Second, the government’s management of the pandemic has created a two-tier state with some people having more rights than others. Indeed, the health directions facilitated the development of a growing two-tier society where some people are more privileged than others, involving the distribution of burdens and benefits simply on the ground of people’s vaccine status.
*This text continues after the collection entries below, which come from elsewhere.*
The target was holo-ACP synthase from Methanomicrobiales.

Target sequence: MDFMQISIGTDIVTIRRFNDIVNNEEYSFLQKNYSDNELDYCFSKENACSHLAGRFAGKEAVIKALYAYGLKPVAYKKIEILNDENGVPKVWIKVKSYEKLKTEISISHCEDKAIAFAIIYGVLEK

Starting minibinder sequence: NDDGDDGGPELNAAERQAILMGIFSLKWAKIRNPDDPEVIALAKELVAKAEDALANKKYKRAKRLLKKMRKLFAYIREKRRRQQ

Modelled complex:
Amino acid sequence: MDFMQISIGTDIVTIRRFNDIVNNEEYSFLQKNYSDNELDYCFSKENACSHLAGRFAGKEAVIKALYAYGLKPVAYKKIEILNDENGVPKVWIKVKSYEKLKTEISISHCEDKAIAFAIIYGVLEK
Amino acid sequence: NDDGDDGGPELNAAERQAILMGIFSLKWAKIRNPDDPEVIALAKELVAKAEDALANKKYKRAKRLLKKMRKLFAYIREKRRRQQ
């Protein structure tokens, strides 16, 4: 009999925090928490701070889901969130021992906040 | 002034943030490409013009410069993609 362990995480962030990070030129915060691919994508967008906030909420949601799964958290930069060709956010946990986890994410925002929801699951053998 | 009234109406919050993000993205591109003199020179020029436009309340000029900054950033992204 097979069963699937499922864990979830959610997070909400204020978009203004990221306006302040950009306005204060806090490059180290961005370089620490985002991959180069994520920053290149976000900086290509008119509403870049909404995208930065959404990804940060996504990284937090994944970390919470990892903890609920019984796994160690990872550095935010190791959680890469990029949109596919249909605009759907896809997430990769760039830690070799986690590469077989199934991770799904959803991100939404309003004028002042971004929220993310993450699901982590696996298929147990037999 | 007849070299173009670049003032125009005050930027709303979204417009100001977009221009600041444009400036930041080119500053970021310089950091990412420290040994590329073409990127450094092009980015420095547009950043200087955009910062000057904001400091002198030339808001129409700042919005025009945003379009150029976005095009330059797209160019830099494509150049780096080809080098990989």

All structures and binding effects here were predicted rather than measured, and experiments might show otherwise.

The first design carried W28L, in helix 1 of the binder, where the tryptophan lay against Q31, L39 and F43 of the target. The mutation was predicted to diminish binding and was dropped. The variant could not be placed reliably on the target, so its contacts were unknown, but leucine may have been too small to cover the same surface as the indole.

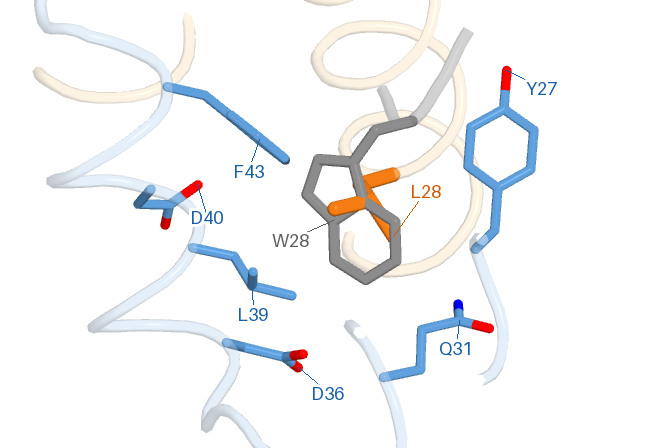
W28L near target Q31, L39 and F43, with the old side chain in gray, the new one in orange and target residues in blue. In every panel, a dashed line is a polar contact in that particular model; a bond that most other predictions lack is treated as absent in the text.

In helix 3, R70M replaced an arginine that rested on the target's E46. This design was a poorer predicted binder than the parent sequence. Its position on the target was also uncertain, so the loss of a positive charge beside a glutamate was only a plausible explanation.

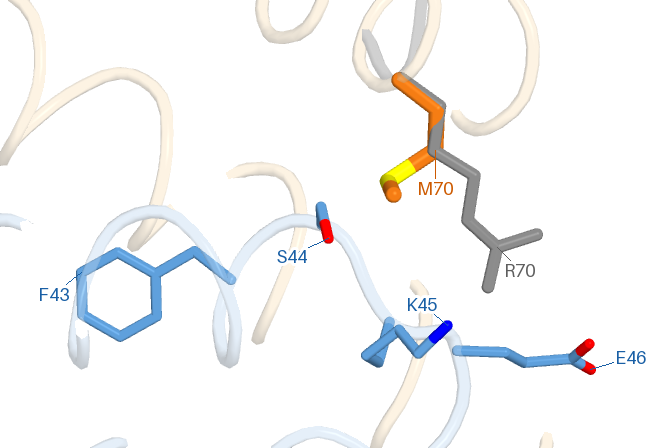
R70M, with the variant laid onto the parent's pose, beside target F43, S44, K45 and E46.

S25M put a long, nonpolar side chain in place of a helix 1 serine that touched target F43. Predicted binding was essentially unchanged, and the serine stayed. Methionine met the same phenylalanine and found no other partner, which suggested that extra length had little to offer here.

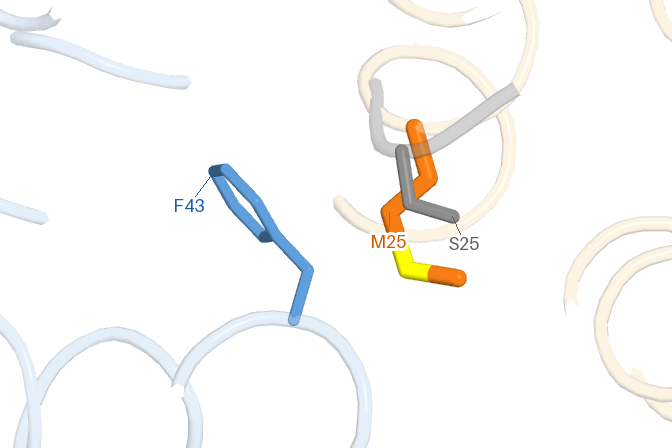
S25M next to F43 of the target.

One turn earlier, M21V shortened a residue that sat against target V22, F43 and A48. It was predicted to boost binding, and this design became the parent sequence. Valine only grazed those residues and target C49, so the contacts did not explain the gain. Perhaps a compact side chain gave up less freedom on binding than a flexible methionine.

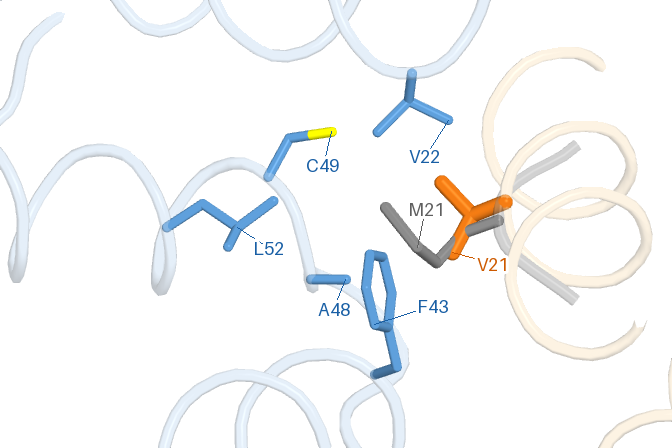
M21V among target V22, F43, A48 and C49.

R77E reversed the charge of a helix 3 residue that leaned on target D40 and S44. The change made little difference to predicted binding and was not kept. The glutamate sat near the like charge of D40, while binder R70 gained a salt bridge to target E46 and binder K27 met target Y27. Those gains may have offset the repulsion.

For example, despite overwhelming evidence showing that the harms of vaccinating individuals, particularly young adults, outweighs any benefits conferred, medical schools throughout Australia still force their incoming students to be fully vaccinated. Some universities even go so far as to ignore valid vaccine exemptions provided on health grounds. These exemptions are recognised by Australia’s senior regulatory bodies but ignored by some of the schools training the next cohort of Australia’s doctors. Also, the ‘no jab, no transplant’ policy, still adhered to by many hospitals, threatens the life of patients, as evidenced by the well-publicised case of Vicki Derderian, who was refused a heart transplant by a hospital in Melbourne because she was (and remains) unvaccinated. This refusal ignores that myocarditis (inflammation of the heart) and pericarditis (inflammation of the heart’s membrane) are recognised side effects of Covid vaccinations. Meanwhile, the Therapeutic Goods Administration (TGA), since the vaccine rollout to July 9, 2023, has received 139,157 adverse event reports and has identified 14 deaths caused by Covid vaccinations.
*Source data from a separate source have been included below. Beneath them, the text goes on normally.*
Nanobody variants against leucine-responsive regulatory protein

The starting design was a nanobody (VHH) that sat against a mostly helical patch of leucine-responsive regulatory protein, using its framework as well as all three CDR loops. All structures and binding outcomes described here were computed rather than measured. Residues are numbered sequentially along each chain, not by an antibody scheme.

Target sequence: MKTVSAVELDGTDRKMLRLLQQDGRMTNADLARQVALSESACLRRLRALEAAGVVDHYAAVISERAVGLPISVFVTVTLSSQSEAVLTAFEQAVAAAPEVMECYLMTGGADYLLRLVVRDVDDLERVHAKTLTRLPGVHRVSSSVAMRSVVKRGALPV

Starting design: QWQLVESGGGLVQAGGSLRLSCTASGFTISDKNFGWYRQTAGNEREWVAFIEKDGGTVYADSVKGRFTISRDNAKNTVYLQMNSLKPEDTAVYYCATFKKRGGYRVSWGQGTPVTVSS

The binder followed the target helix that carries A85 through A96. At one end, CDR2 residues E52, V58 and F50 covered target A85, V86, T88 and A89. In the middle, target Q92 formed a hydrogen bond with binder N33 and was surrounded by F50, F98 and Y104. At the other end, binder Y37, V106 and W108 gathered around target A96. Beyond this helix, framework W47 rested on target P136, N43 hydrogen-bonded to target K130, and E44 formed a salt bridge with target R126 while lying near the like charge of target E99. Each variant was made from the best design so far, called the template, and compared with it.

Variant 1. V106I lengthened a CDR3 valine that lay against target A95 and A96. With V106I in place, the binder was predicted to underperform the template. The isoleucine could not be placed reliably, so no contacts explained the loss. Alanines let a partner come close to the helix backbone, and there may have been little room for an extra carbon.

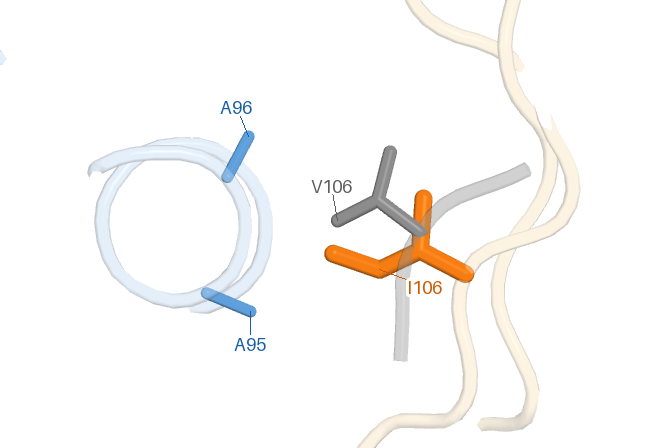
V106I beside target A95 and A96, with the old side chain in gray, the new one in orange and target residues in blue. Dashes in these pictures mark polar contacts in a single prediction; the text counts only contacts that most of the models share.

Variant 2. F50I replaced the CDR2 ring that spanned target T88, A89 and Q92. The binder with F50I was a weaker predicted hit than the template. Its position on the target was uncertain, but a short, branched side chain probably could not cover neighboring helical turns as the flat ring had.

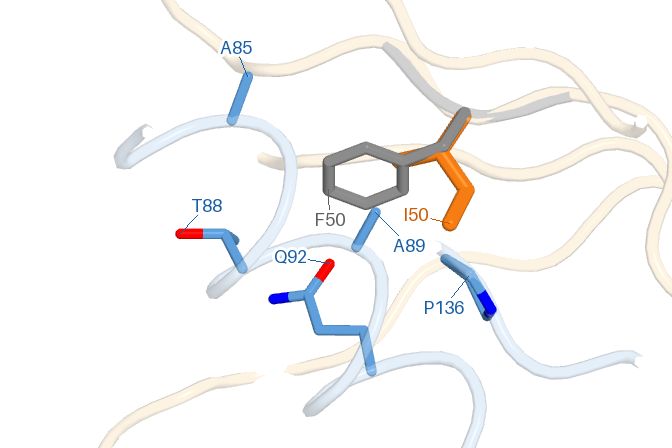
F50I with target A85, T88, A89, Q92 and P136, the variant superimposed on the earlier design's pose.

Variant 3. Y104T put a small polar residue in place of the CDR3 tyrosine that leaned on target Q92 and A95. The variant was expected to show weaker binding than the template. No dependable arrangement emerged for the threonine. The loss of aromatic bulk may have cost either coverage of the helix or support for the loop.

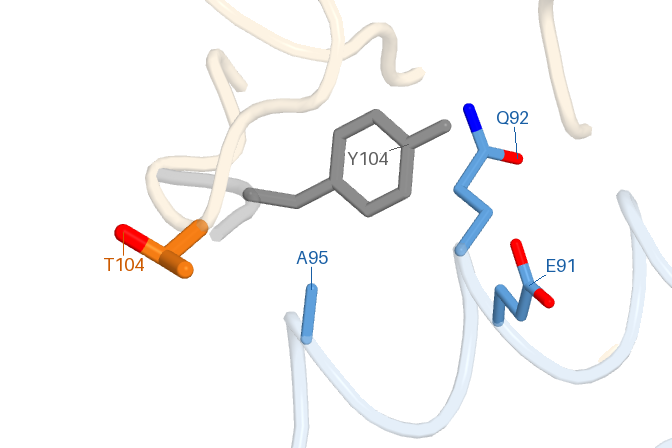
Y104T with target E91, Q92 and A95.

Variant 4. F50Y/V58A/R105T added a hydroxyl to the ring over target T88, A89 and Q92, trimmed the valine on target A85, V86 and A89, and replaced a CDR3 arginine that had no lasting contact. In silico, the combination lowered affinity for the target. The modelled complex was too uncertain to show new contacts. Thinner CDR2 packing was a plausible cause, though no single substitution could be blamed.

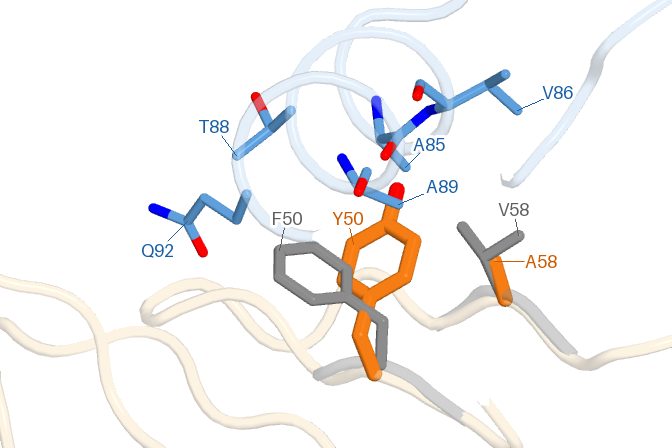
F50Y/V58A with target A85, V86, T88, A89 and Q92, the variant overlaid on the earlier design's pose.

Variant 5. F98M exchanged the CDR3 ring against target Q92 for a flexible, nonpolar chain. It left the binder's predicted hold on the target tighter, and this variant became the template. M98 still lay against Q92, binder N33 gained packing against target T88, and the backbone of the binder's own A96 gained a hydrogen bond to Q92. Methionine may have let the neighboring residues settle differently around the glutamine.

The emergence of a two-tier society proves that Australia has irretrievably changed because fundamental rights are ever more dependent on the government’s generosity and could quickly be taken away at the slightest provocation, ostensibly to protect the health of Australians. The legacy of Covid is defacing Australia, while potentially, if not actually, transforming it into an illiberal State.
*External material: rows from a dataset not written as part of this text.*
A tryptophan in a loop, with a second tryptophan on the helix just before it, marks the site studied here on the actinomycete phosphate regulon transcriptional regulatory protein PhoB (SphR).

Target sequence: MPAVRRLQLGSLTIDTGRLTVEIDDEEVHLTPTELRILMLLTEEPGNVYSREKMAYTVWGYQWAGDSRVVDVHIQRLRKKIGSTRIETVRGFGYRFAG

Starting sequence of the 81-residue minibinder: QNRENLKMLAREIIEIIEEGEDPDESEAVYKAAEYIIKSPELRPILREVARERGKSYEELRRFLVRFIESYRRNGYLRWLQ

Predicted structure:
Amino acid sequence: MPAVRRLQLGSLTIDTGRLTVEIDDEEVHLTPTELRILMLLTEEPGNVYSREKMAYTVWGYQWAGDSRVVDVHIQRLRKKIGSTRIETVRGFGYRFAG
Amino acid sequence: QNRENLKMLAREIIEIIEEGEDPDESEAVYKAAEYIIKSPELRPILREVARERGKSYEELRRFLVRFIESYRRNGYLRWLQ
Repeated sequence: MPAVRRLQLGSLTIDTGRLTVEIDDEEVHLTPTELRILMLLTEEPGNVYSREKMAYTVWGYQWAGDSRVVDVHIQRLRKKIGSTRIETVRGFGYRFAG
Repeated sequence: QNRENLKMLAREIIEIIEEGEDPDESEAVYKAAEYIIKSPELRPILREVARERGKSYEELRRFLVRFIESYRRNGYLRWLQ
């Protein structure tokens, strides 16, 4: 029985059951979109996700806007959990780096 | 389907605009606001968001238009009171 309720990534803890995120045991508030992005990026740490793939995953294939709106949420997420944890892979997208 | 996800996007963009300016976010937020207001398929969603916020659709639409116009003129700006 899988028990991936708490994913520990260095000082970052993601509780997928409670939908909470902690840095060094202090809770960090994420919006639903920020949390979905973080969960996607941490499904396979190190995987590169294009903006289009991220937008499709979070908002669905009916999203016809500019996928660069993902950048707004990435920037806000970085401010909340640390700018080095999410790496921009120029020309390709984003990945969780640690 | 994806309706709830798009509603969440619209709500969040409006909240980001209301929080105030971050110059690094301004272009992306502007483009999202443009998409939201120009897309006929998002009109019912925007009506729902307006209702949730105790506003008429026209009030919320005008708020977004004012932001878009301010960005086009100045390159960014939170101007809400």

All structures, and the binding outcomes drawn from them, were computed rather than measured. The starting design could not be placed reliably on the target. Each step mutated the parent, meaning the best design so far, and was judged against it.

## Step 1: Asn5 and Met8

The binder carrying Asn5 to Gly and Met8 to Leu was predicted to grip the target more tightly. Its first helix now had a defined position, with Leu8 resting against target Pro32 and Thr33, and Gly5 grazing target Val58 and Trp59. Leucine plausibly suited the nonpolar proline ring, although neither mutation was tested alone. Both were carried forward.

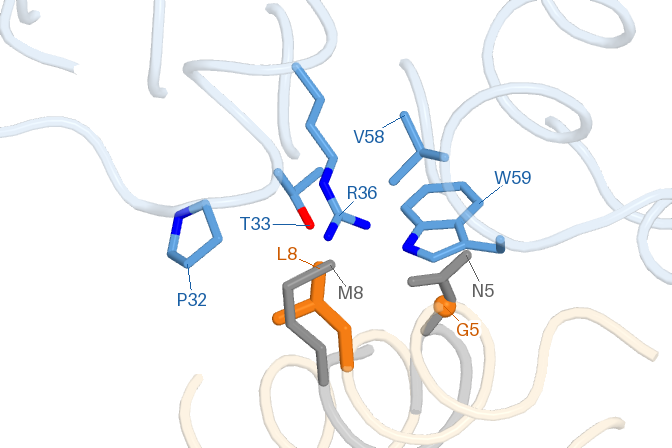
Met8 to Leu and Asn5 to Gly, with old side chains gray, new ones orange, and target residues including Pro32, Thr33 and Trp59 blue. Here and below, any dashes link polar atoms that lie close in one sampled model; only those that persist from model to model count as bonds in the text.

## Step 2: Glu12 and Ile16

In a resort on the Sunshine Coast, I recently saw a poster with the caption, ‘How Beautiful it is to do nothing … and then rest Afterwards.’ The poster obviously served as an encouragement for people to visit the Coast, enjoy themselves and do nothing, and then rest afterwards. But during the pandemic, the authorities, when designing their response to the pandemic certainly did something, but it was the wrong thing. Doing the wrong things is infinitely worse than doing nothing, especially if the authorities then seek to absolve themselves of all responsibility.
Professor Allan’s opinion has been vindicated.
Gabriël A. Moens AM is an emeritus professor of law at the University of Queensland. He served as Garrick professor of law at the University of Queensland, and as pro vice-chancellor, and dean at Murdoch University.